▸ Task directions
Search the records below for the string "Researcher", and report each line that contains it.

▸ Record excerpts
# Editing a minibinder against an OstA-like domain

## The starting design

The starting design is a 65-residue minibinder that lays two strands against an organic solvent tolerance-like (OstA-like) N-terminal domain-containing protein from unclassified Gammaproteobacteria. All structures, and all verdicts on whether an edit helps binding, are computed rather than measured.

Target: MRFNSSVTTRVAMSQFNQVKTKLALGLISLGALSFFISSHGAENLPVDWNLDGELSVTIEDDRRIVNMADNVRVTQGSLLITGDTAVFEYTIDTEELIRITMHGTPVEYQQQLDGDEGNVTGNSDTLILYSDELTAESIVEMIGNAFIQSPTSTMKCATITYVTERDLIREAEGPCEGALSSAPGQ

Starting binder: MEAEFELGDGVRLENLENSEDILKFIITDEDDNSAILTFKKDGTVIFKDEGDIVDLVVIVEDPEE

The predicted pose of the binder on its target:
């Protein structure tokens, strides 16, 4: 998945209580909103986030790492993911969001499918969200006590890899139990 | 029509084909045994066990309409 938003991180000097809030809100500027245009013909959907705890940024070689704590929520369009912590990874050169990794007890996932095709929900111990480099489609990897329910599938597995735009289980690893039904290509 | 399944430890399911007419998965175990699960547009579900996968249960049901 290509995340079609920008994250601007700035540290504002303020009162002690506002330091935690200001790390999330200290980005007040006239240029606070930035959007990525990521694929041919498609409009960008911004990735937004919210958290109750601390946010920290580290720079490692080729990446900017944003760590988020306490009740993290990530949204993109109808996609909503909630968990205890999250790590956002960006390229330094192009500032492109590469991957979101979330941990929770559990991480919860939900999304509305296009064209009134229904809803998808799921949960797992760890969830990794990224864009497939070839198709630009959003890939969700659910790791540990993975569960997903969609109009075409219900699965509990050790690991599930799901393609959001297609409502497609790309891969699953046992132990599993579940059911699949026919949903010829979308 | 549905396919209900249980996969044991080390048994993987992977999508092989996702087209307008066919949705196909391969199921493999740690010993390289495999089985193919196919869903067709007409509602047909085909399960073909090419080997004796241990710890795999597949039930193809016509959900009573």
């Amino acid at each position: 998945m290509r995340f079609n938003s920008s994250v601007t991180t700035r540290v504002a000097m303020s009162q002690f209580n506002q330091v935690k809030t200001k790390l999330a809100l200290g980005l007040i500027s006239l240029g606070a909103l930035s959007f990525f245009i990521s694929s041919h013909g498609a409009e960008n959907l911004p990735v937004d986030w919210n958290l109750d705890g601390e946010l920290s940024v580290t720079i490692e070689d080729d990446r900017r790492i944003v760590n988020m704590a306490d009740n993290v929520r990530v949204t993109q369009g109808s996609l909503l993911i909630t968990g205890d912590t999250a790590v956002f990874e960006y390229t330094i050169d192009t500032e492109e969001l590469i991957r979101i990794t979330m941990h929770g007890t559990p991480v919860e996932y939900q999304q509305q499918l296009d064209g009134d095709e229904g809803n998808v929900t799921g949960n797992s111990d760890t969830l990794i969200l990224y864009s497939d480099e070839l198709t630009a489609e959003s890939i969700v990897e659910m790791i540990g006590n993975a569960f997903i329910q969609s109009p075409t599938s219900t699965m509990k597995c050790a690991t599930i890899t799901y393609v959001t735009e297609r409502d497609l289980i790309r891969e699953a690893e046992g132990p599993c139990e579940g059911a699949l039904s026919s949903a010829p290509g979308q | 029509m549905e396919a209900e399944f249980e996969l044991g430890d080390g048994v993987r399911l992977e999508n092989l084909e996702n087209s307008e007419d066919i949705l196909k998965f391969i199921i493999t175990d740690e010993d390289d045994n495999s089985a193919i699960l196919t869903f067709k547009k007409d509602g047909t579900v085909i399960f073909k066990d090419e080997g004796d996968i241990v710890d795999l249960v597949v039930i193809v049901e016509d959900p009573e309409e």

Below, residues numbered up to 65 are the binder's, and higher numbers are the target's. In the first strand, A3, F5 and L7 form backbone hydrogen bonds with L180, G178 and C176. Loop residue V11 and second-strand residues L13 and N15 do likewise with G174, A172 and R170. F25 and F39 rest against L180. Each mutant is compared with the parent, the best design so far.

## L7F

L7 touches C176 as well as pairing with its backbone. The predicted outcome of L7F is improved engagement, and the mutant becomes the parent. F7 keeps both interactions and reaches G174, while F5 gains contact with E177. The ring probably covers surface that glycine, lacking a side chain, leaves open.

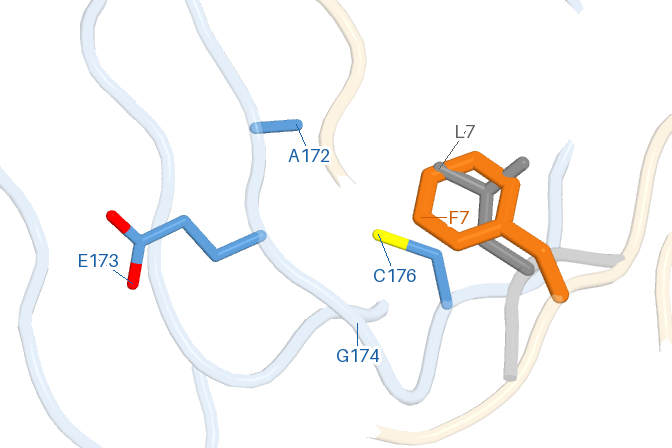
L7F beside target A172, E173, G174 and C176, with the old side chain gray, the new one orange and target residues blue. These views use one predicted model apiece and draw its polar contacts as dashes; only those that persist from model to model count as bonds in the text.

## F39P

* * *

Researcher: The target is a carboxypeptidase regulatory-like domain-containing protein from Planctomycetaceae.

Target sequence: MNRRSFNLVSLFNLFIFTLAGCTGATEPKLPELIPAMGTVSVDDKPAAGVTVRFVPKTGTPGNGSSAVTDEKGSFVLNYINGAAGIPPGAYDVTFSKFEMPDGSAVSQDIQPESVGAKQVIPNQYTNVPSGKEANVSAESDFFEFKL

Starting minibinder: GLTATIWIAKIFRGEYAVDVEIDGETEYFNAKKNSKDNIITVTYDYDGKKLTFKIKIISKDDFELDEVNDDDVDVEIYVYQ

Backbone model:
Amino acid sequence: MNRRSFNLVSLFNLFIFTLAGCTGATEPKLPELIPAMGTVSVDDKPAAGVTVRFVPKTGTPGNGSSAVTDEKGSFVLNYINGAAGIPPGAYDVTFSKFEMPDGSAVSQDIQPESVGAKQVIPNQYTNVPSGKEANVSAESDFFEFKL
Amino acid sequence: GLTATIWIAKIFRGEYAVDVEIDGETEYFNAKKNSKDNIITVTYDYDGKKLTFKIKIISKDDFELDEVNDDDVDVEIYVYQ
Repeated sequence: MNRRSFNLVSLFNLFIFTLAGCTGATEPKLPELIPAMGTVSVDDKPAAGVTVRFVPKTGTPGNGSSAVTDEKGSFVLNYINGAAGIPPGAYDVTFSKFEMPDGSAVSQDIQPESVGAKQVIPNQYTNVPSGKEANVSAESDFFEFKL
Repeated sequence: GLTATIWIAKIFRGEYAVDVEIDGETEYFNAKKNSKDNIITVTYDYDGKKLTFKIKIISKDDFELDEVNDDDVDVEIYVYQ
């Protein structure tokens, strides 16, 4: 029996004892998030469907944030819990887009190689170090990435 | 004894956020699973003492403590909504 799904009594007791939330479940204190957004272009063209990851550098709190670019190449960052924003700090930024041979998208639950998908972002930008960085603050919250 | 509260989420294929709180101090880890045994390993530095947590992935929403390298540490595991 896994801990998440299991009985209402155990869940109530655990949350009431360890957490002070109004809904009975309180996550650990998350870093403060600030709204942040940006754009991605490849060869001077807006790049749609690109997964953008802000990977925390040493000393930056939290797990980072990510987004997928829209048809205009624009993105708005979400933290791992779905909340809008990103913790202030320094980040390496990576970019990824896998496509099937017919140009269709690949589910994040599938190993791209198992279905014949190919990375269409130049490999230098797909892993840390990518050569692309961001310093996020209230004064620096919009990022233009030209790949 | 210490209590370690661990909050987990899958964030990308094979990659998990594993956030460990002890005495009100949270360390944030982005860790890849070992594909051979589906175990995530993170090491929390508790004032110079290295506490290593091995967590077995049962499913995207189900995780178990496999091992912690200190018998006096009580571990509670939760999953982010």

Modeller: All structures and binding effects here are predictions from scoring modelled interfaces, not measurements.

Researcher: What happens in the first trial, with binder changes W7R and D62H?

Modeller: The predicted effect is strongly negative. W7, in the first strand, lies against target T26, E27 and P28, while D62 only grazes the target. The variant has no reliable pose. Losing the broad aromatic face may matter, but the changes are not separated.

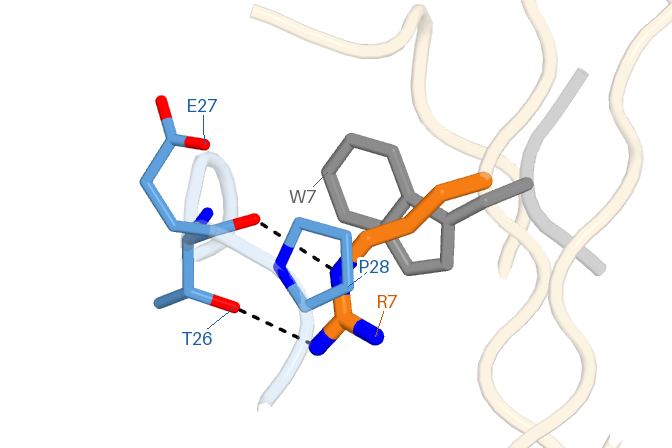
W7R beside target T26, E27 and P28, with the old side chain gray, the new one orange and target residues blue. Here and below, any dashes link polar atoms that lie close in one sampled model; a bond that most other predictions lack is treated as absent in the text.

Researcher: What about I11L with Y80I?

▸ Exercise answer
Researcher: The target is a carboxypeptidase regulatory-like domain-containing protein from Planctomycetaceae.
Researcher: What happens in the first trial, with binder changes W7R and D62H?
Researcher: What about I11L with Y80I?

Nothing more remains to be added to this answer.